(Items from a dataset)
******************************
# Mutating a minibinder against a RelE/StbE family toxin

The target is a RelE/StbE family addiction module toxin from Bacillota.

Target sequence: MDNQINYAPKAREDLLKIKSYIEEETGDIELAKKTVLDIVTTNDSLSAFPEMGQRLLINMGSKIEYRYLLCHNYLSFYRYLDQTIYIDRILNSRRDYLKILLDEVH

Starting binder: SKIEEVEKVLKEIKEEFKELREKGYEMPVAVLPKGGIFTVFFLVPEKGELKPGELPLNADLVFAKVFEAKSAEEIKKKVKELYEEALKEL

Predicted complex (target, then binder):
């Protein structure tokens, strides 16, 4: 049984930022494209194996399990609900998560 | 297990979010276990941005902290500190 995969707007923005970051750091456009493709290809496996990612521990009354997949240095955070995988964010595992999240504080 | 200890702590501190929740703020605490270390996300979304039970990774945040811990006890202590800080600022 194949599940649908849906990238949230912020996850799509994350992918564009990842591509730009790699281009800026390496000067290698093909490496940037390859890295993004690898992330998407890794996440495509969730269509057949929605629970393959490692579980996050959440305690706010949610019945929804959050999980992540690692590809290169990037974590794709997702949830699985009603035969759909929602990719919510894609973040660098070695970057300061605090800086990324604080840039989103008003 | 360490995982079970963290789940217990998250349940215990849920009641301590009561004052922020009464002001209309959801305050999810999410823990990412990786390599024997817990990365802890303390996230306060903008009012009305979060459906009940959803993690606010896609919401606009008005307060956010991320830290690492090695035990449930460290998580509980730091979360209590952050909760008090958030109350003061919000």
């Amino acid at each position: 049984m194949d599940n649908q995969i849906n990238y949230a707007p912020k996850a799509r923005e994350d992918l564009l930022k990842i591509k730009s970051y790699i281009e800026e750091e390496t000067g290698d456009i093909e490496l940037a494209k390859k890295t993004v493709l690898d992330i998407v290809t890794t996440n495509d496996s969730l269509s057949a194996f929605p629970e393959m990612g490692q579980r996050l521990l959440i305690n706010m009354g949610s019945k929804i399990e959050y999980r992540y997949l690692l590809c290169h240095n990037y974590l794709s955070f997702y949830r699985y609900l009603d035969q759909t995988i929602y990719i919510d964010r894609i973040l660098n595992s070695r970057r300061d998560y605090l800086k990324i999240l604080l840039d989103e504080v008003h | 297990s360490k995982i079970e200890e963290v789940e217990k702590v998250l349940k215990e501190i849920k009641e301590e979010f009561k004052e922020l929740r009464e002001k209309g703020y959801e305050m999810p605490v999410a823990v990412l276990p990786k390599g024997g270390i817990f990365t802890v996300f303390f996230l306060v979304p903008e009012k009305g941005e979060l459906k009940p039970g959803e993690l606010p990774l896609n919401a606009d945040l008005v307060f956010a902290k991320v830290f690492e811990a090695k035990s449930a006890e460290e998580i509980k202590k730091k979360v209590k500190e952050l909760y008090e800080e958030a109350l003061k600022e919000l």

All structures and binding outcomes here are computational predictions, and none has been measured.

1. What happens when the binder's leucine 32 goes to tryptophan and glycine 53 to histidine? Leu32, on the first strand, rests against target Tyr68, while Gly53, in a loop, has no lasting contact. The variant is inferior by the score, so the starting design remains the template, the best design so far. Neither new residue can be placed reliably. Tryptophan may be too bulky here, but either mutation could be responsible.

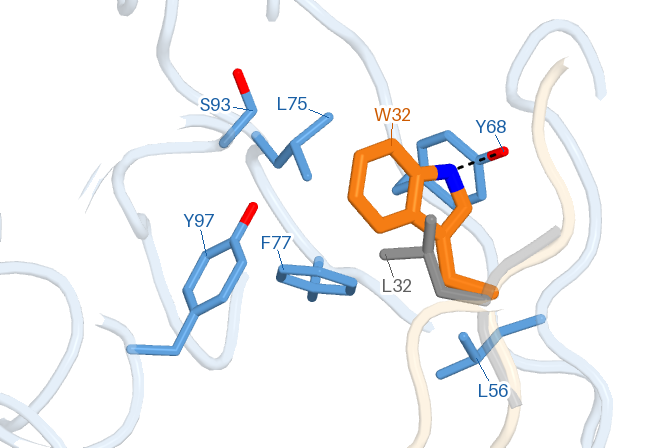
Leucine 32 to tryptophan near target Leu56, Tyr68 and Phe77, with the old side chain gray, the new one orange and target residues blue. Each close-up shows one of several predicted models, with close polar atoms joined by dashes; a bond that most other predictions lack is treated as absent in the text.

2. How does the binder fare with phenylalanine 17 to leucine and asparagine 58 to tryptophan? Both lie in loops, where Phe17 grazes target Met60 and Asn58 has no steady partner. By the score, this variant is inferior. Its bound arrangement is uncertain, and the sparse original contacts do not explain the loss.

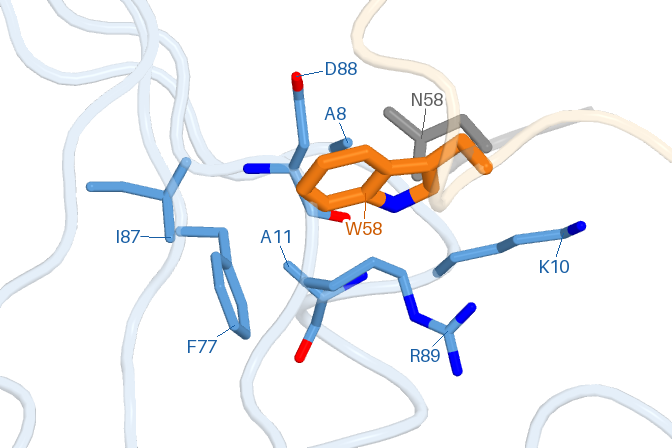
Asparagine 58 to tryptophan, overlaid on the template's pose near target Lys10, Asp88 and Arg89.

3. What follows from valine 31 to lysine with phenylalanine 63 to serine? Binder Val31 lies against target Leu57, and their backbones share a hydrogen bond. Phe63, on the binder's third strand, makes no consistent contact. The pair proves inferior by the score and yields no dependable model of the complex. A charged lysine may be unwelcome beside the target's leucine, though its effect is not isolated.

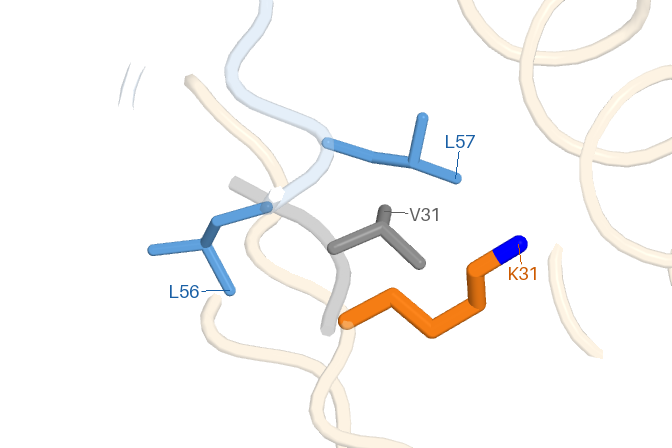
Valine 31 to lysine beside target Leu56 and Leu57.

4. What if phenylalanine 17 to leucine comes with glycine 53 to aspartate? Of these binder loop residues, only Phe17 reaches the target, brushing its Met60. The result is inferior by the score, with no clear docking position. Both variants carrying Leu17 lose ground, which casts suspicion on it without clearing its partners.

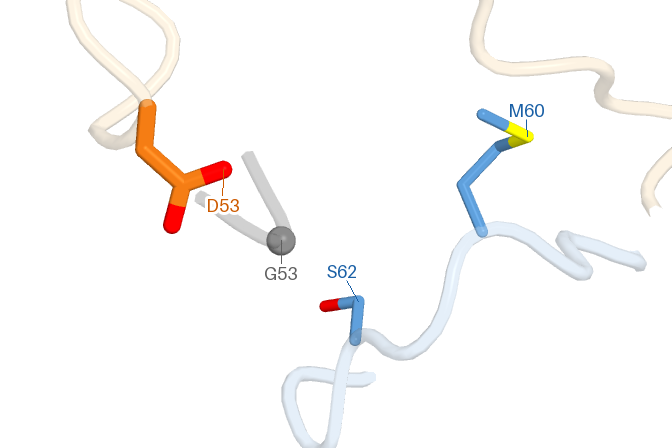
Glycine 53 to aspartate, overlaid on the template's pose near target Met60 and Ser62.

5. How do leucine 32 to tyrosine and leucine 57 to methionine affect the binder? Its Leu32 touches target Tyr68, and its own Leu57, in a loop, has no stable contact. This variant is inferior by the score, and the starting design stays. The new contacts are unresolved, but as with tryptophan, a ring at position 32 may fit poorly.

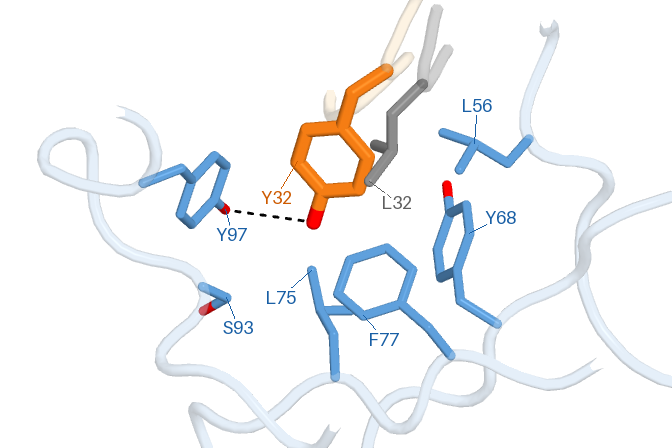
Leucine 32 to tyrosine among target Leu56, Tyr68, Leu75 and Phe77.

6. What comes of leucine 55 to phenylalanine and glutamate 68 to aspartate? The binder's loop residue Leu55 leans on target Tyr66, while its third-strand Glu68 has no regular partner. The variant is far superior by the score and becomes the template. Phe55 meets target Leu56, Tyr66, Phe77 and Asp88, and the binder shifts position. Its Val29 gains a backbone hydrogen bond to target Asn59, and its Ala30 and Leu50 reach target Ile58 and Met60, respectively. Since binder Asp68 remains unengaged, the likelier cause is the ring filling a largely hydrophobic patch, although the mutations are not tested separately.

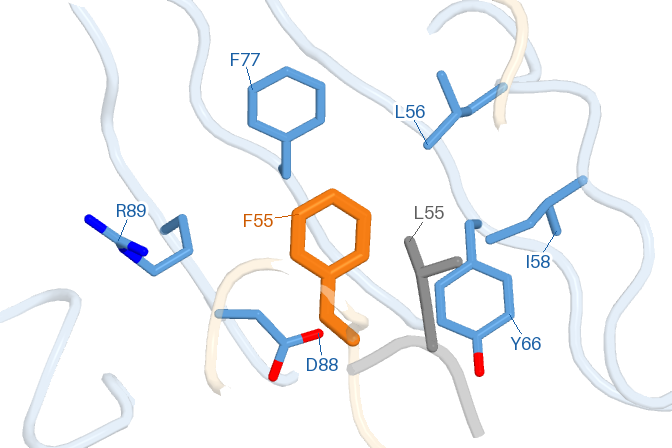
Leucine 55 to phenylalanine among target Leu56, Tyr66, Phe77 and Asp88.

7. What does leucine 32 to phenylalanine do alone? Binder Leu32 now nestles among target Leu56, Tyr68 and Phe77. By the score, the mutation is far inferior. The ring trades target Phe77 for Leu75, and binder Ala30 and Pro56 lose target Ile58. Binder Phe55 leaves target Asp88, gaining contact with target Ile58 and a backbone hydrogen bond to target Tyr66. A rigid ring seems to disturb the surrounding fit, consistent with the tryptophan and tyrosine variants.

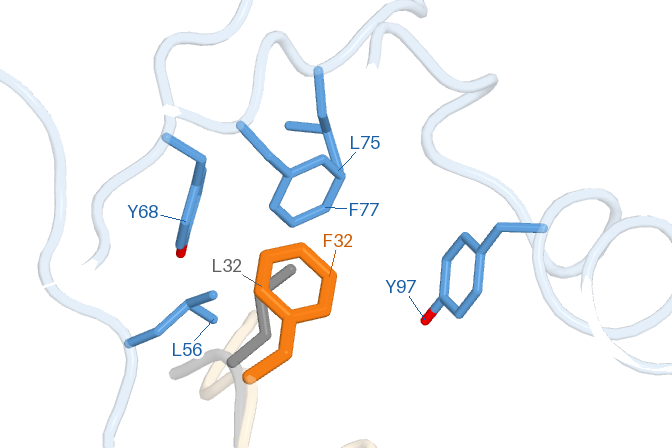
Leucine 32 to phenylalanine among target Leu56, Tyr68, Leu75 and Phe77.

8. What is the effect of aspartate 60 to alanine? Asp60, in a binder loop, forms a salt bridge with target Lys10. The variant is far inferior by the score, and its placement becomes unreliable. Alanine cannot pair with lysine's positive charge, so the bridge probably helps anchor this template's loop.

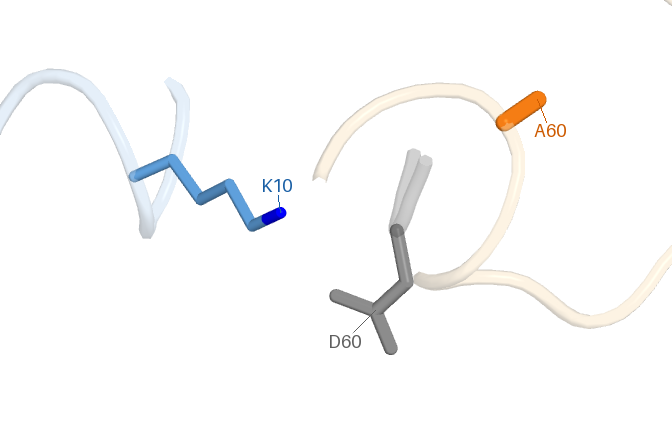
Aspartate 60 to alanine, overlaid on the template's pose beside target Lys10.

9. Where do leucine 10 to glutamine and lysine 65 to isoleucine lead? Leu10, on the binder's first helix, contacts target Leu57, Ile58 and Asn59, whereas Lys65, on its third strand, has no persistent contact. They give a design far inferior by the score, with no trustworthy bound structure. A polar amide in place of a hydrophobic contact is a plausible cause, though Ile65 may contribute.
******************************
Repeat verbatim the opening run of entries, ending with the line that contains "Predicted complex (target, then".

> [WRITTEN ANSWER]:
# Mutating a minibinder against a RelE/StbE family toxin

The target is a RelE/StbE family addiction module toxin from Bacillota.

Target sequence: MDNQINYAPKAREDLLKIKSYIEEETGDIELAKKTVLDIVTTNDSLSAFPEMGQRLLINMGSKIEYRYLLCHNYLSFYRYLDQTIYIDRILNSRRDYLKILLDEVH

Starting binder: SKIEEVEKVLKEIKEEFKELREKGYEMPVAVLPKGGIFTVFFLVPEKGELKPGELPLNADLVFAKVFEAKSAEEIKKKVKELYEEALKEL

Predicted complex (target, then binder):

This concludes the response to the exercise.